OLONGAPO CITY, PHILIPPINES -- In this honky-tonk hometown of the U.S. 7th Fleet, one of the longest-running shows is the battle between a crusading Irish priest and the city's political boss over bars, brothels and the impact of the American base.
The dispute has been neither priestly nor gentlemanly.
"There is operating in this city an evil force," says the priest, the Rev. Shay Cullen. "Here, it's rule by dynasty -- and harassment, and intimidation."
Replies the boss, Olongapo Mayor Richard Gordon: "He will lie, and he will twist facts. He's a priest, but he's a liar. That is why the community and I hate Shay Cullen."
Behind such accusations, strong even by the raucous standards of Philippine political feuds, is the local, more personal side of one of the Philippines' most divisive issues: the presence in this country of more than 16,000 U.S. troops at bases such as the Subic Bay Naval Station here.

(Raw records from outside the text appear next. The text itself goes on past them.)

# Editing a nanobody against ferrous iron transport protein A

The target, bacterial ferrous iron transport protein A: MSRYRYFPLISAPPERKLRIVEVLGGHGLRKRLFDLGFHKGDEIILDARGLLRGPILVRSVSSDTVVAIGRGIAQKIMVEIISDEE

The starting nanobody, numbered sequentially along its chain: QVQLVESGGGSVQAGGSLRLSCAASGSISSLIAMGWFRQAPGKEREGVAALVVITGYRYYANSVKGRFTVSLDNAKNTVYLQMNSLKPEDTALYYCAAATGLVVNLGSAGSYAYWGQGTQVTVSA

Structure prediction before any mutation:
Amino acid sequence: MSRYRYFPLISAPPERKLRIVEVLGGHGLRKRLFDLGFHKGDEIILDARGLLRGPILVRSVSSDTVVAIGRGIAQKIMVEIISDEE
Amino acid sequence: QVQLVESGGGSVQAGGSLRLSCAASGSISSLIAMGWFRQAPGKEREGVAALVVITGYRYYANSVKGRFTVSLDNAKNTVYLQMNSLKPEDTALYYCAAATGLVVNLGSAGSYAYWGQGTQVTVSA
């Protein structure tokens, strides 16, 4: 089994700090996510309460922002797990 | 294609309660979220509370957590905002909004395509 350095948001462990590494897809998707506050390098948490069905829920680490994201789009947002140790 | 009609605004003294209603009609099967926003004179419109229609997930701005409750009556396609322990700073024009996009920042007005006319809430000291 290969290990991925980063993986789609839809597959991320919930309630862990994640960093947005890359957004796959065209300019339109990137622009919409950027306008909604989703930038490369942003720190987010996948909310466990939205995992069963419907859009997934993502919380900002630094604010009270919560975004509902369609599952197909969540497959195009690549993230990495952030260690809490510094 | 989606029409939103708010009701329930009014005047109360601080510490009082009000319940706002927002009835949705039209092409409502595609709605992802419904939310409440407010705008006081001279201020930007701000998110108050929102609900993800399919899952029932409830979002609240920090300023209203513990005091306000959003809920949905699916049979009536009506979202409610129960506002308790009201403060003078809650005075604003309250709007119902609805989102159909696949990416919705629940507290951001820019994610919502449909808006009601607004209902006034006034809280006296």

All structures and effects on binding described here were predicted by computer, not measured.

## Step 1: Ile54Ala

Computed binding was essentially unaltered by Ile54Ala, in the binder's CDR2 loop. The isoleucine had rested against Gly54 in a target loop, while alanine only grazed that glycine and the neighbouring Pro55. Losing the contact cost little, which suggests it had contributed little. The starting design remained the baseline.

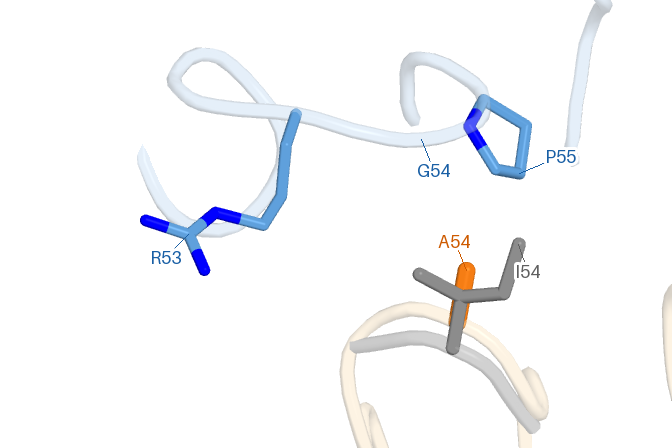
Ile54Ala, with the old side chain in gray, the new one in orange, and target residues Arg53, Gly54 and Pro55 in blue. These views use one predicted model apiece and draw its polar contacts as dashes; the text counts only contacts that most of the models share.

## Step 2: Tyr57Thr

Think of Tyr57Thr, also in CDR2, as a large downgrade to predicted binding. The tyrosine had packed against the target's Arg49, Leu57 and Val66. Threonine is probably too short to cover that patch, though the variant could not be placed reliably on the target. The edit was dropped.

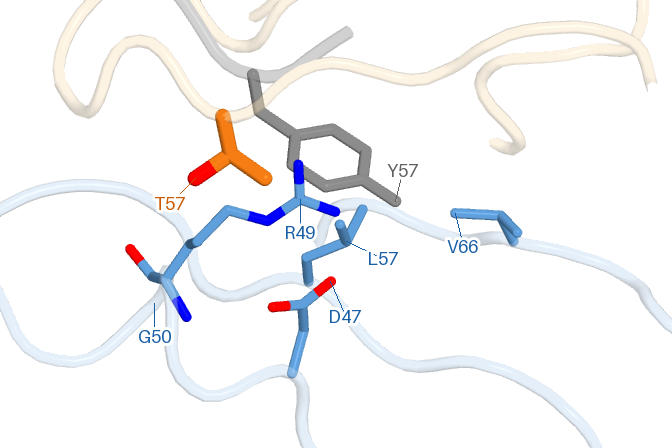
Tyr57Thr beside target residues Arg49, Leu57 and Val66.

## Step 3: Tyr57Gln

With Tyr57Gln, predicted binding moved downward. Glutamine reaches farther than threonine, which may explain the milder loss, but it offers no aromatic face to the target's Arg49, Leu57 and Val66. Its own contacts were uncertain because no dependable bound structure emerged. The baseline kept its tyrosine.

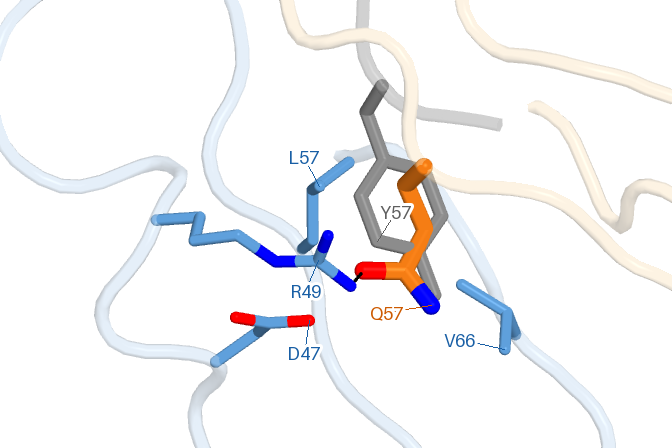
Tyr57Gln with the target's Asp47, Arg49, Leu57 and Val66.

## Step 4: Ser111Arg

The battle over U.S. bases in the Philippines makes news in Washington and Manila as a political and military topic, fought in terms of U.S. strategic needs and Philippine nationalism. But in Olongapo City, Cullen and Gordon argue the matter on a different basis: whether the Americans' presence is good or bad for people here.
Cullen is an outspoken critic of the American presence -- a position that puts him at odds with most residents of a town heavily dependent on the base for survival.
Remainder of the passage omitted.